The Milwaukee, Wisconsin native became the program’s all-time leader in games played on Friday (139), passing Lazar Hayward (138 in 2006-10) in the loss.
Long after the dust had settled, and the loss began to set in, Mitchell — who scored just three points on 1-of-7 shooting from the floor in 28 minutes of action — fought through tears to try and accurately sum up what his four years at Marquette meant to him.
“It’s been great,” he said. “Several years, summer practices, just everything. We tried to give it everything we had. We had some great moments, and we had some terrible moments, like today. Unfortunately, terrible moments are the ones that tend to stick more to the memory.
“I’m proud of everybody, when you just love your teammates, your coaches and the place so much, it makes everything so much worse when you feel like you failed.”

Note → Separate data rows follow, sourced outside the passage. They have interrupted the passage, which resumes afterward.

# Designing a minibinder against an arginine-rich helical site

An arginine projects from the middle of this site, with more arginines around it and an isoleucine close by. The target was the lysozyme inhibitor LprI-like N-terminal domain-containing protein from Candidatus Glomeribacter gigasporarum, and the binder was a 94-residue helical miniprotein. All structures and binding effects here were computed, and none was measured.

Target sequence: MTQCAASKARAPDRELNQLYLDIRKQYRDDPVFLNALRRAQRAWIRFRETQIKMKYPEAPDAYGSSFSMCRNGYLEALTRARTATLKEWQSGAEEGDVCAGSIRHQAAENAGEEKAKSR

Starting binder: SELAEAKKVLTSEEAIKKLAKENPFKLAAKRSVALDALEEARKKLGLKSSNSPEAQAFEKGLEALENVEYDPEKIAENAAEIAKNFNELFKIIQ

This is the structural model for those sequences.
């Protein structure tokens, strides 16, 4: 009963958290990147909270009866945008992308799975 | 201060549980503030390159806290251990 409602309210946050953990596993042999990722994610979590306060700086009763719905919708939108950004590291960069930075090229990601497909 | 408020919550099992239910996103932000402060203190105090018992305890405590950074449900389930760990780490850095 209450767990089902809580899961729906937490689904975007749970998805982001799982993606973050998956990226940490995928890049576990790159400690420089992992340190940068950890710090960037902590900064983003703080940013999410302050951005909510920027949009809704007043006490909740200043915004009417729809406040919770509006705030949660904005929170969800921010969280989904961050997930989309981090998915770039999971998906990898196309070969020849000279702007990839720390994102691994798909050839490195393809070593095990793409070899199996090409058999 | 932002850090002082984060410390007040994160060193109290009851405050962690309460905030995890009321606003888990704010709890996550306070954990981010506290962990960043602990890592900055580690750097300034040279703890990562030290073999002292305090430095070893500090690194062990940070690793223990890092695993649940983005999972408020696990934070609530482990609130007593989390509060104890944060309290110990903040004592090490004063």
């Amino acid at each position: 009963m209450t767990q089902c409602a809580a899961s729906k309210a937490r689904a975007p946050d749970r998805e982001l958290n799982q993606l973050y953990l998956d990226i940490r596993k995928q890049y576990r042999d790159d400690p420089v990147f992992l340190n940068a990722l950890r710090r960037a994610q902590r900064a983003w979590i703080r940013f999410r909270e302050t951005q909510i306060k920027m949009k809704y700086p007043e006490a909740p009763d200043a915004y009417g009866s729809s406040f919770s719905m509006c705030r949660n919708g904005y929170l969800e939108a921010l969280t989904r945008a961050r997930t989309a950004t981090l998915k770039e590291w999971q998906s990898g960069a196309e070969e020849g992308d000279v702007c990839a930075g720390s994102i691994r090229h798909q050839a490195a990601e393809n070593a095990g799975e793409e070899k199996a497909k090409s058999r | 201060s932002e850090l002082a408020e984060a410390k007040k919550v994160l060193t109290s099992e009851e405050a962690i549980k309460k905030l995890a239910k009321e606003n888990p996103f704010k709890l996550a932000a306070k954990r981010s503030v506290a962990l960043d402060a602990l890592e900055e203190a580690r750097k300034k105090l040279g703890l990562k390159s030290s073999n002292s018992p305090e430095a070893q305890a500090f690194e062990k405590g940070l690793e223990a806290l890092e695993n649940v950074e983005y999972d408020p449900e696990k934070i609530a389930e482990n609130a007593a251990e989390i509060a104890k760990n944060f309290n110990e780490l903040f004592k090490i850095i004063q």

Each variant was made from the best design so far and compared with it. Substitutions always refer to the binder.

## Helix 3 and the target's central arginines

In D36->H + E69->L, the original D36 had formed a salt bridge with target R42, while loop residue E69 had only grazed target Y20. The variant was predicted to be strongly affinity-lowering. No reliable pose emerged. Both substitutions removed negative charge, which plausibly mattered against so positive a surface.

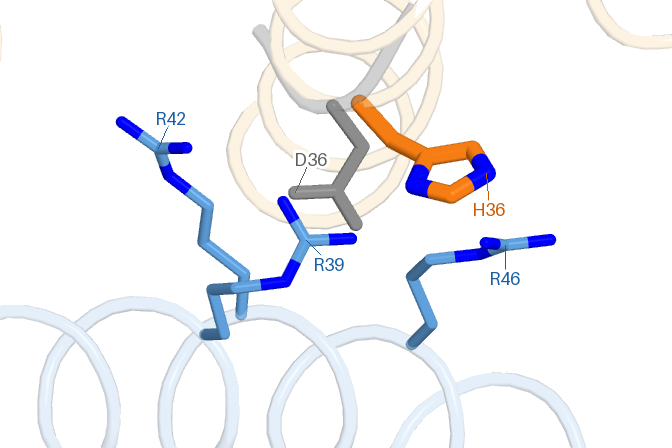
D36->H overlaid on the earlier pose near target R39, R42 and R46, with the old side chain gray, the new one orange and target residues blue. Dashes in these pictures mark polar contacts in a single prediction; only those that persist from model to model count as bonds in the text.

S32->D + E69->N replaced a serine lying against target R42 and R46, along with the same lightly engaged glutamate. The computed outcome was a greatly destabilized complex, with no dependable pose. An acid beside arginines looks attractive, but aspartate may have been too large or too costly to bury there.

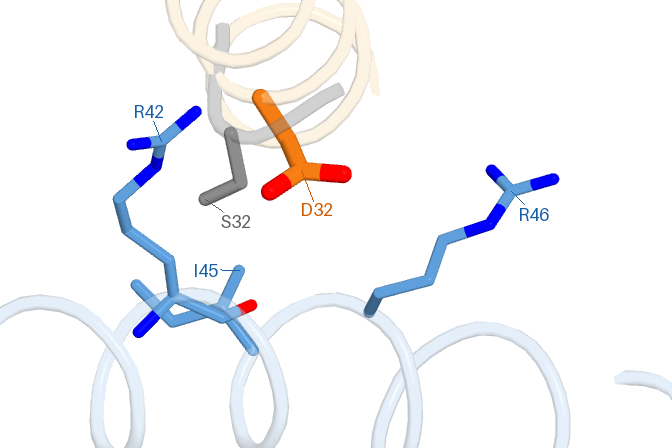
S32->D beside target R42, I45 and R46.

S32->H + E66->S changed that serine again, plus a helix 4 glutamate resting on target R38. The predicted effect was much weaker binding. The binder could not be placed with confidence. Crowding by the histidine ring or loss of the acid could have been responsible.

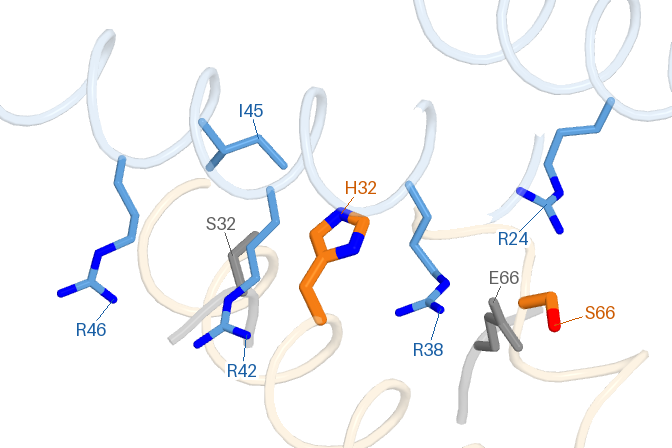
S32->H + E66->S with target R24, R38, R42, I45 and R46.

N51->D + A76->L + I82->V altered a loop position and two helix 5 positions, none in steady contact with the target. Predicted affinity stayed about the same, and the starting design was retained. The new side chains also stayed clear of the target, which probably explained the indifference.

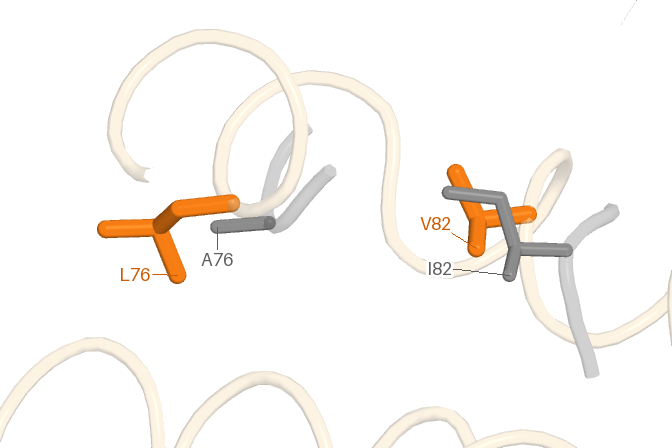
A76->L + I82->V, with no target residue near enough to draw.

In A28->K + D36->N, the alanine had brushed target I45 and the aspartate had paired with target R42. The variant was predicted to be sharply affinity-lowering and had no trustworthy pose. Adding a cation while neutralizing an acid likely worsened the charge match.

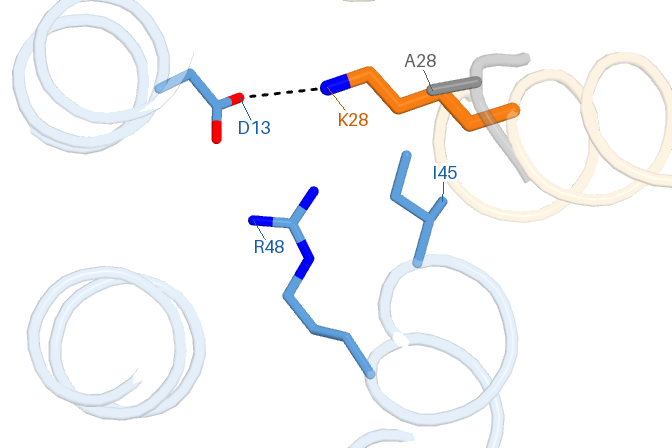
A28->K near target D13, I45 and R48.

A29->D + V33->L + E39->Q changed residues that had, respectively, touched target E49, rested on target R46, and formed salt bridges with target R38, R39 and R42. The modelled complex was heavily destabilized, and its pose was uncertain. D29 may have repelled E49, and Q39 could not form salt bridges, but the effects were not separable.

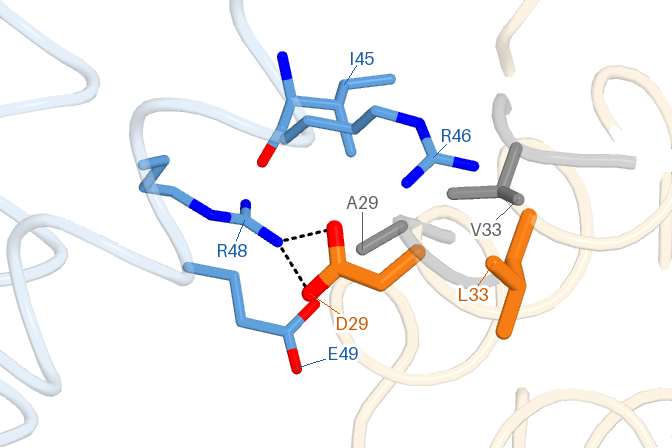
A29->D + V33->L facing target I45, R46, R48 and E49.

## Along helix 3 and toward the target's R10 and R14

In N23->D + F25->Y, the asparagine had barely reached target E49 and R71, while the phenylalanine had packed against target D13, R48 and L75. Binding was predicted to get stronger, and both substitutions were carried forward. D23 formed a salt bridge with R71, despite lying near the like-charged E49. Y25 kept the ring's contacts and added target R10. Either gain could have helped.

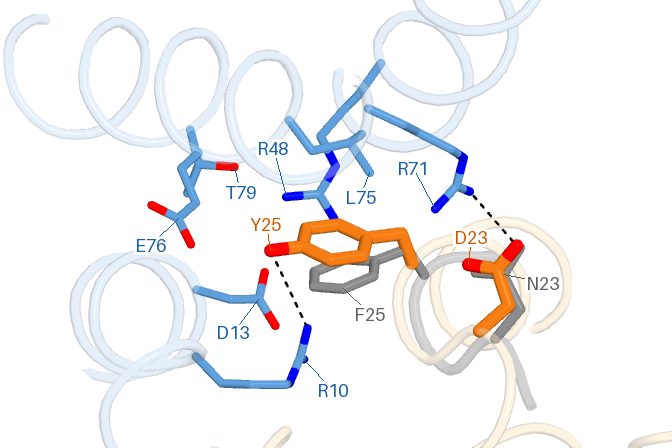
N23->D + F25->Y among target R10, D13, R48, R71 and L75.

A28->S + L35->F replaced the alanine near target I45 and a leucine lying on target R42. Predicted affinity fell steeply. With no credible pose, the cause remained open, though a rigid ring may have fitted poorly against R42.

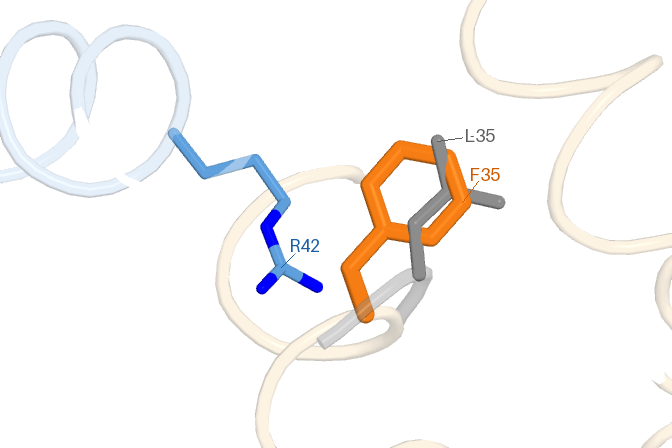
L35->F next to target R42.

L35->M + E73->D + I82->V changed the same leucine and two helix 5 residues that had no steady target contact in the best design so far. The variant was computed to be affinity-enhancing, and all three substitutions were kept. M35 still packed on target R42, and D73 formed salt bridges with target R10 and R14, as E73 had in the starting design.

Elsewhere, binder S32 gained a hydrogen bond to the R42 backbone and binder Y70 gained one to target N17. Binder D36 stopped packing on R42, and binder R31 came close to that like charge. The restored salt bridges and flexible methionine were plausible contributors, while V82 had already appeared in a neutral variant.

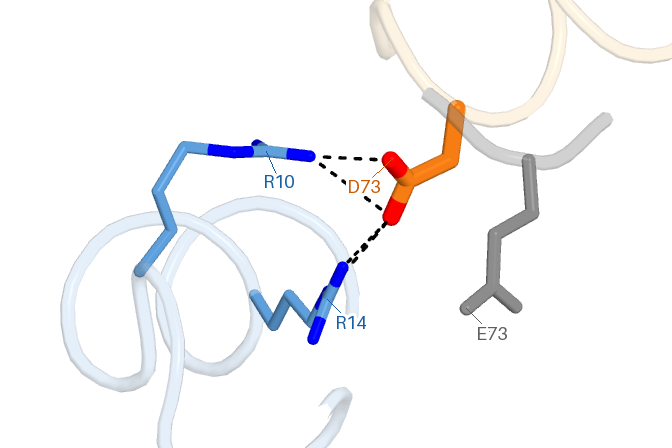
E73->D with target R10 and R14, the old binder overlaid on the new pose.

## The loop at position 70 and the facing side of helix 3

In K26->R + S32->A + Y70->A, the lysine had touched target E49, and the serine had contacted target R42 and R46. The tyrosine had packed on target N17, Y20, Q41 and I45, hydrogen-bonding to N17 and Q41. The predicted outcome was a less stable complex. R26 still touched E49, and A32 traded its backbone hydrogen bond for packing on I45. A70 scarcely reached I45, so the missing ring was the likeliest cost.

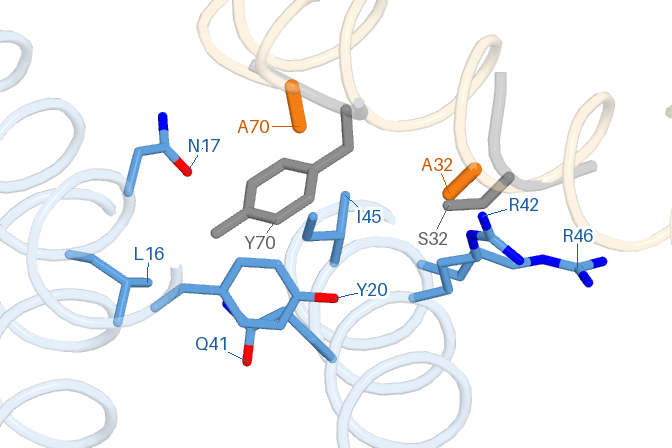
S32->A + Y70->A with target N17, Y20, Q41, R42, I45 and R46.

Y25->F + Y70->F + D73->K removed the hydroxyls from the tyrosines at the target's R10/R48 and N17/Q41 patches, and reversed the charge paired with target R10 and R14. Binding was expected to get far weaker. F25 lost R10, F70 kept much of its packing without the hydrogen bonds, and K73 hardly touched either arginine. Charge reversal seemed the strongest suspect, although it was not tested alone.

Looking ahead to the future, Marquette is set to have 10 scholarship players back next season if they would choose to return. It’s also got a highly touted four-man recruiting class set to arrive on campus this summer.
Regardless, Joplin, Jones and Mitchell aren’t guys that the Golden Eagles can just replace, but that’s not deterring the confidence that any of them have for the future of the program, even as they move on from it.
“I’m extremely confident, and I’m going to be the biggest fan going forward,” Mitchell said. “I love these guys so much; I love their coaches, and I love Marquette so much.
“Getting to see these guys every day, I know how much they’re capable of, how great they’re going to be and how hard they work. So, I know they’re going to be better than we were ever able to be, and I’m going to be right there cheering for ’em.”